YOUR ASSIGNMENT → Note the line containing "VL I37D, with"; from it through the last line below, give only those lines again, exactly, both ends included, skipping pictures.

Records from a dataset:
....
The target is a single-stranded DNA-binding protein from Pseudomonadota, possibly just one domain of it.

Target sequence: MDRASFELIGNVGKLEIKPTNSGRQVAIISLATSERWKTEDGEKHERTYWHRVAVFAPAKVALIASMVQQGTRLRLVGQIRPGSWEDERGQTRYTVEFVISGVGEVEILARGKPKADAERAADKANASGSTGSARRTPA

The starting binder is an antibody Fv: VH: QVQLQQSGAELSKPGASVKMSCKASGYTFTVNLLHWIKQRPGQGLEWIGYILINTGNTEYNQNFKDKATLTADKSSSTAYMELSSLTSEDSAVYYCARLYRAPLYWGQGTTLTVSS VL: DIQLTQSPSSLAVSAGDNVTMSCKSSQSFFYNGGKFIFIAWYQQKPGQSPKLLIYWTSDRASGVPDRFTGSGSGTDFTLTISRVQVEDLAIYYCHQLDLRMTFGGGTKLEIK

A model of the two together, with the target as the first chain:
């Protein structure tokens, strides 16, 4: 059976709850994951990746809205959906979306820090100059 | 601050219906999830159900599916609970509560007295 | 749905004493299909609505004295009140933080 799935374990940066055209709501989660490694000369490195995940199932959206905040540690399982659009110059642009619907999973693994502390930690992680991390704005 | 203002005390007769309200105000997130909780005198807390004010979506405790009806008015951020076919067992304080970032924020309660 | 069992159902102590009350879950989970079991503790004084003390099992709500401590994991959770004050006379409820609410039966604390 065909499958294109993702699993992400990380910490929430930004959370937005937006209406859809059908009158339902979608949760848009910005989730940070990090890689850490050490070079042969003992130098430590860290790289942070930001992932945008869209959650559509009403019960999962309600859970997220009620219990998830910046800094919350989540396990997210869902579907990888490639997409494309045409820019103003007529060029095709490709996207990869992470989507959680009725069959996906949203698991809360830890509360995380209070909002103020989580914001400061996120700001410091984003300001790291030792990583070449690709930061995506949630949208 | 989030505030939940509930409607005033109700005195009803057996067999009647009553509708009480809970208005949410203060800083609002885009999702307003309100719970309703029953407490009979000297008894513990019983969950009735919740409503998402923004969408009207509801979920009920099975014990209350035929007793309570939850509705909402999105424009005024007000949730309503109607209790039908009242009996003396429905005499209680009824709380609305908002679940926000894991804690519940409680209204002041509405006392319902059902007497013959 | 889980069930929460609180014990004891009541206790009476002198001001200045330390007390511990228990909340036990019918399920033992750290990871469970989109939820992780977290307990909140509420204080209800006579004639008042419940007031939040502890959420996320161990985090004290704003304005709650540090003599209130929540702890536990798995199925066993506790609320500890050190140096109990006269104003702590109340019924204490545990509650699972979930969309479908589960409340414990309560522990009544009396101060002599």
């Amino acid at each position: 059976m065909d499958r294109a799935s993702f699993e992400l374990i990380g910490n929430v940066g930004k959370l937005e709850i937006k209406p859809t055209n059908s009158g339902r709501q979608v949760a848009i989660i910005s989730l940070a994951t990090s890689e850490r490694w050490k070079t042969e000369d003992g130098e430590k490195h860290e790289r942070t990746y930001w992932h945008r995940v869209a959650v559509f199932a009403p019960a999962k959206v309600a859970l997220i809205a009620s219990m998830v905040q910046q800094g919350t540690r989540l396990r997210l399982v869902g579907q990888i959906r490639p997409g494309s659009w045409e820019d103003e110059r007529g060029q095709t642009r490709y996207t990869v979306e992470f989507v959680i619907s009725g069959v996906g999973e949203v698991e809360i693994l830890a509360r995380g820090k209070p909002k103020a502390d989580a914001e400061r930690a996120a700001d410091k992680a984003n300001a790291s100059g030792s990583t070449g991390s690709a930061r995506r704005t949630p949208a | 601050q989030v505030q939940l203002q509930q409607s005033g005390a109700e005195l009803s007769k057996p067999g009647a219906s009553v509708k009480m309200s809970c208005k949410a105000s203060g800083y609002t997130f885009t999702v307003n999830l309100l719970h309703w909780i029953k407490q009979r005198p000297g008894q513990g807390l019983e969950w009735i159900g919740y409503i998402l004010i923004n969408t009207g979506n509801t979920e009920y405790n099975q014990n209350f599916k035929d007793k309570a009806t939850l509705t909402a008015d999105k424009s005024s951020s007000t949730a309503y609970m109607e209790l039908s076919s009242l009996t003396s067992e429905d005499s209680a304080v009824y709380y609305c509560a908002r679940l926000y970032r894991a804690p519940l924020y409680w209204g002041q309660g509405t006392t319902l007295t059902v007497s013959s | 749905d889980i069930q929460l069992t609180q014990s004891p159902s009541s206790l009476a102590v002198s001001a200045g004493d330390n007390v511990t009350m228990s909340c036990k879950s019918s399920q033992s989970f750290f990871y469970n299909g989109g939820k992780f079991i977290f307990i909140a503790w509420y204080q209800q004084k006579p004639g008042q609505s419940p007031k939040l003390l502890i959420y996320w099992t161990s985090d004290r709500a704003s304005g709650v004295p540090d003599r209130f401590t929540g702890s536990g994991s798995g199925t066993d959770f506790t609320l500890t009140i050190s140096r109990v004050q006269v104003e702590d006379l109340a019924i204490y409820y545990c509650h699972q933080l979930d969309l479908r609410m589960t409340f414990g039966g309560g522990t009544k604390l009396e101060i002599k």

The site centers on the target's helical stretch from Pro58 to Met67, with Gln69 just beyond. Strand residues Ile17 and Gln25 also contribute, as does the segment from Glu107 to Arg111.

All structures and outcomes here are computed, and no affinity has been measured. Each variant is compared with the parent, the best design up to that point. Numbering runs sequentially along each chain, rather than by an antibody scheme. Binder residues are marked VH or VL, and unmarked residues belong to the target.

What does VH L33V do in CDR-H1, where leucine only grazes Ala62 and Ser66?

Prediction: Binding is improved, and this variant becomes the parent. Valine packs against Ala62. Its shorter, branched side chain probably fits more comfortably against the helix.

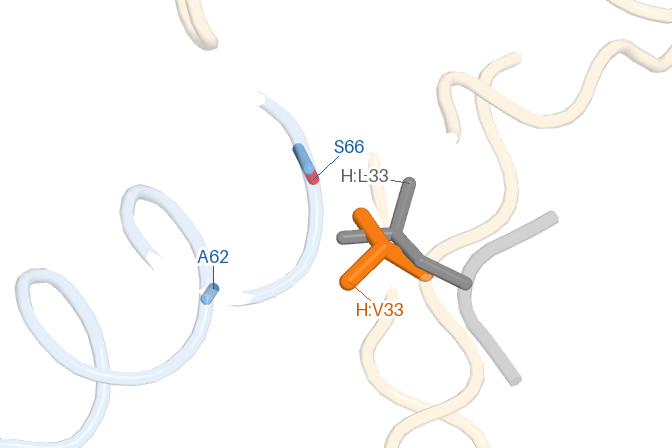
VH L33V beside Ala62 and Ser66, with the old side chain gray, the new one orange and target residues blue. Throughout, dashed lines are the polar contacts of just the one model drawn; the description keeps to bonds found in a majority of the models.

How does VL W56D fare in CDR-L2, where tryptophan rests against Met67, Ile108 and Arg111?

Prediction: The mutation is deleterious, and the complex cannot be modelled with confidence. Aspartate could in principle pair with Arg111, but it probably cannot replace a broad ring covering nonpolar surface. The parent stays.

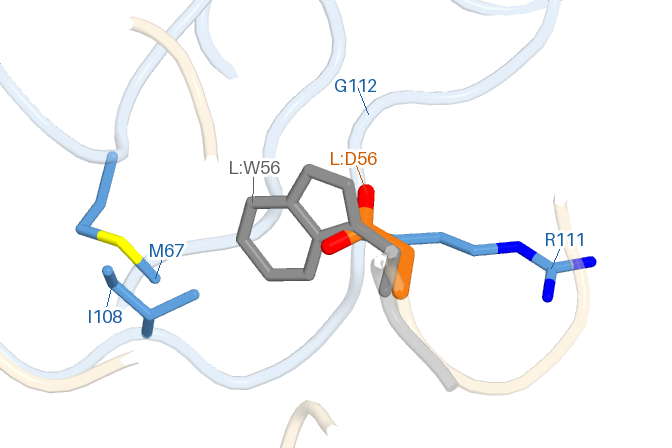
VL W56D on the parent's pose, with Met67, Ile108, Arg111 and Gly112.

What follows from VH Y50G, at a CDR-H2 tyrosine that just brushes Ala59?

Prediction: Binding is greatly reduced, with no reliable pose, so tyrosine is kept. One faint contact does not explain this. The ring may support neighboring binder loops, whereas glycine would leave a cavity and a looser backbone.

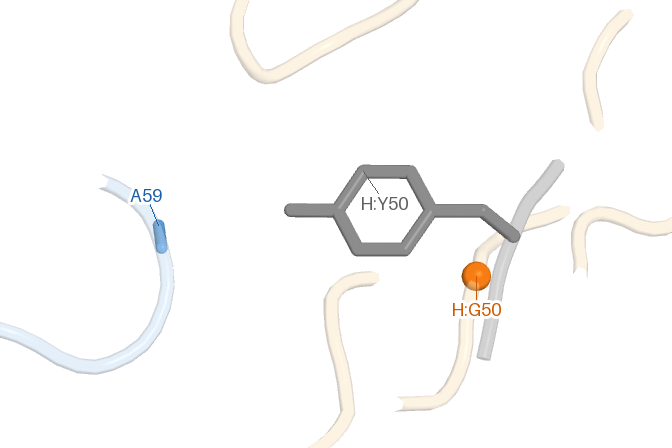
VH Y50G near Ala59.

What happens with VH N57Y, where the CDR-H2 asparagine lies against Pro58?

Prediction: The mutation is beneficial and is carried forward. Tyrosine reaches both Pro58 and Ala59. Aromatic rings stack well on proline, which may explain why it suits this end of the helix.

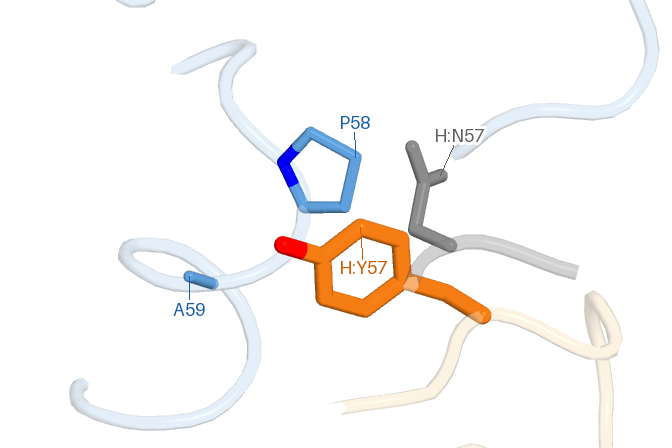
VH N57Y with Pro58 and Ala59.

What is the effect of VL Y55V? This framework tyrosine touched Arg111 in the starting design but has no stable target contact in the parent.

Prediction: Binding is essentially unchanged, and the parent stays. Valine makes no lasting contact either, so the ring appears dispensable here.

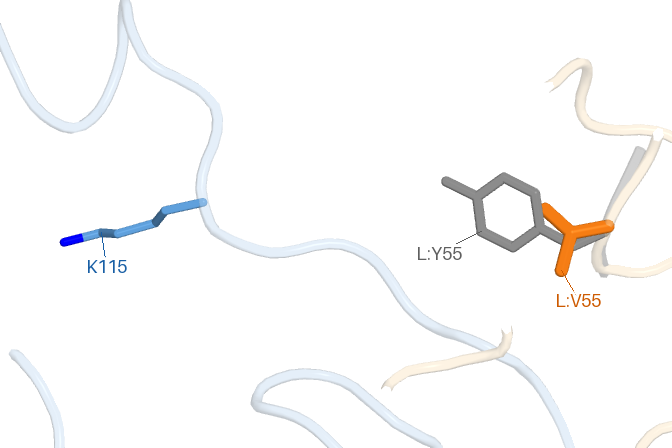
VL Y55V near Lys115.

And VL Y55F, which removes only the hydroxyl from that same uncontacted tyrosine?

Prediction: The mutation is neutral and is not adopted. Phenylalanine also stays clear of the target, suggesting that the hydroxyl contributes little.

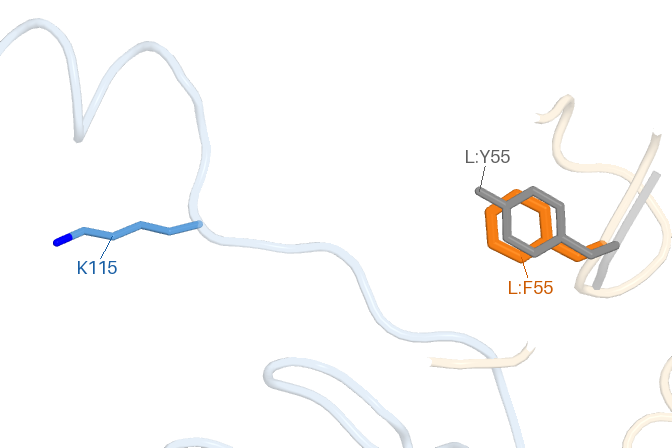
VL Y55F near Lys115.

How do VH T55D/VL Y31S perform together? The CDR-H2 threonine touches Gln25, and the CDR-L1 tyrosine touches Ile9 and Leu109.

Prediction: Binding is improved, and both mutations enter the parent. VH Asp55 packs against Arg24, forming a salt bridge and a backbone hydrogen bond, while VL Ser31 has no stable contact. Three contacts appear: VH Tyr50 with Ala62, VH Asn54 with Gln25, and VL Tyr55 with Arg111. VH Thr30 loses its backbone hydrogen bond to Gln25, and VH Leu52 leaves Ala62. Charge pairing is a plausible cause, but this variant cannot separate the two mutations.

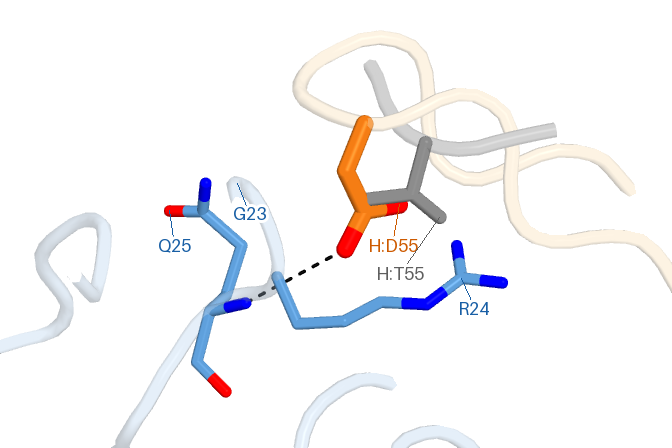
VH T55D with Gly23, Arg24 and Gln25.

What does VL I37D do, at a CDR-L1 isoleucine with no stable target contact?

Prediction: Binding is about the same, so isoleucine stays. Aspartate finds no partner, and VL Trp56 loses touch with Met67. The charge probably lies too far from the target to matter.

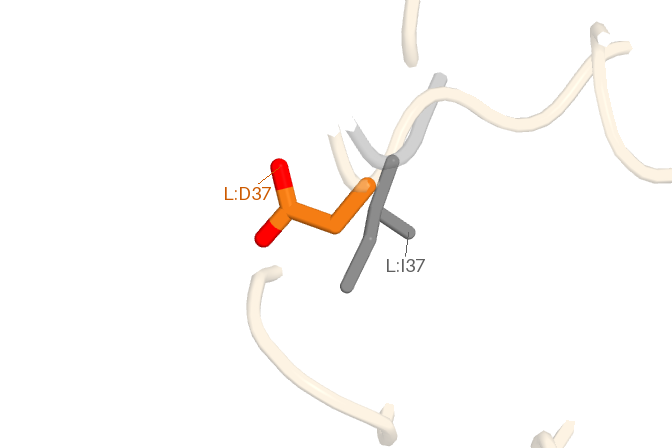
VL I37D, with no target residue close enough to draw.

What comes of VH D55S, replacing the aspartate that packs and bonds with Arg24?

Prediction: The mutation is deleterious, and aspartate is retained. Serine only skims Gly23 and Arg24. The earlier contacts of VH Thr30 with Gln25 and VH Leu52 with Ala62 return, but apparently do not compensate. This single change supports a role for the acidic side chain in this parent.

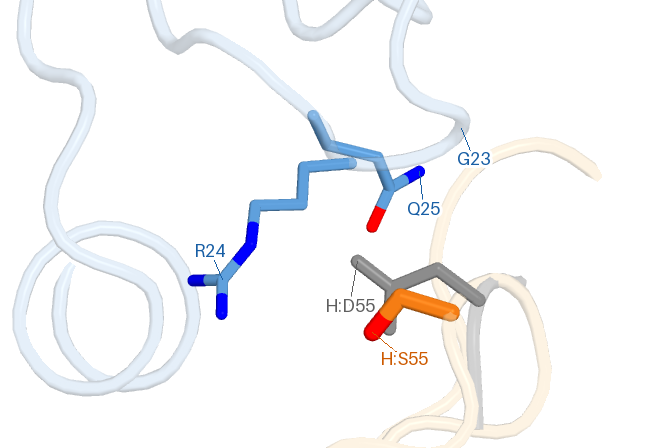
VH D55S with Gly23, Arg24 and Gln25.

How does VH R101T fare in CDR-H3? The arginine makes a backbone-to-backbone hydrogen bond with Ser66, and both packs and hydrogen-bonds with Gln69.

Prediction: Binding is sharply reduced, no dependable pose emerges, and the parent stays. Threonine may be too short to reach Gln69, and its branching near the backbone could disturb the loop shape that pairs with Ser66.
....
TASK RESPONSE →
VL I37D, with no target residue close enough to draw.

What comes of VH D55S, replacing the aspartate that packs and bonds with Arg24?

Prediction: The mutation is deleterious, and aspartate is retained. Serine only skims Gly23 and Arg24. The earlier contacts of VH Thr30 with Gln25 and VH Leu52 with Ala62 return, but apparently do not compensate. This single change supports a role for the acidic side chain in this parent.

VH D55S with Gly23, Arg24 and Gln25.

How does VH R101T fare in CDR-H3? The arginine makes a backbone-to-backbone hydrogen bond with Ser66, and both packs and hydrogen-bonds with Gln69.

Prediction: Binding is sharply reduced, no dependable pose emerges, and the parent stays. Threonine may be too short to reach Gln69, and its branching near the backbone could disturb the loop shape that pairs with Ser66.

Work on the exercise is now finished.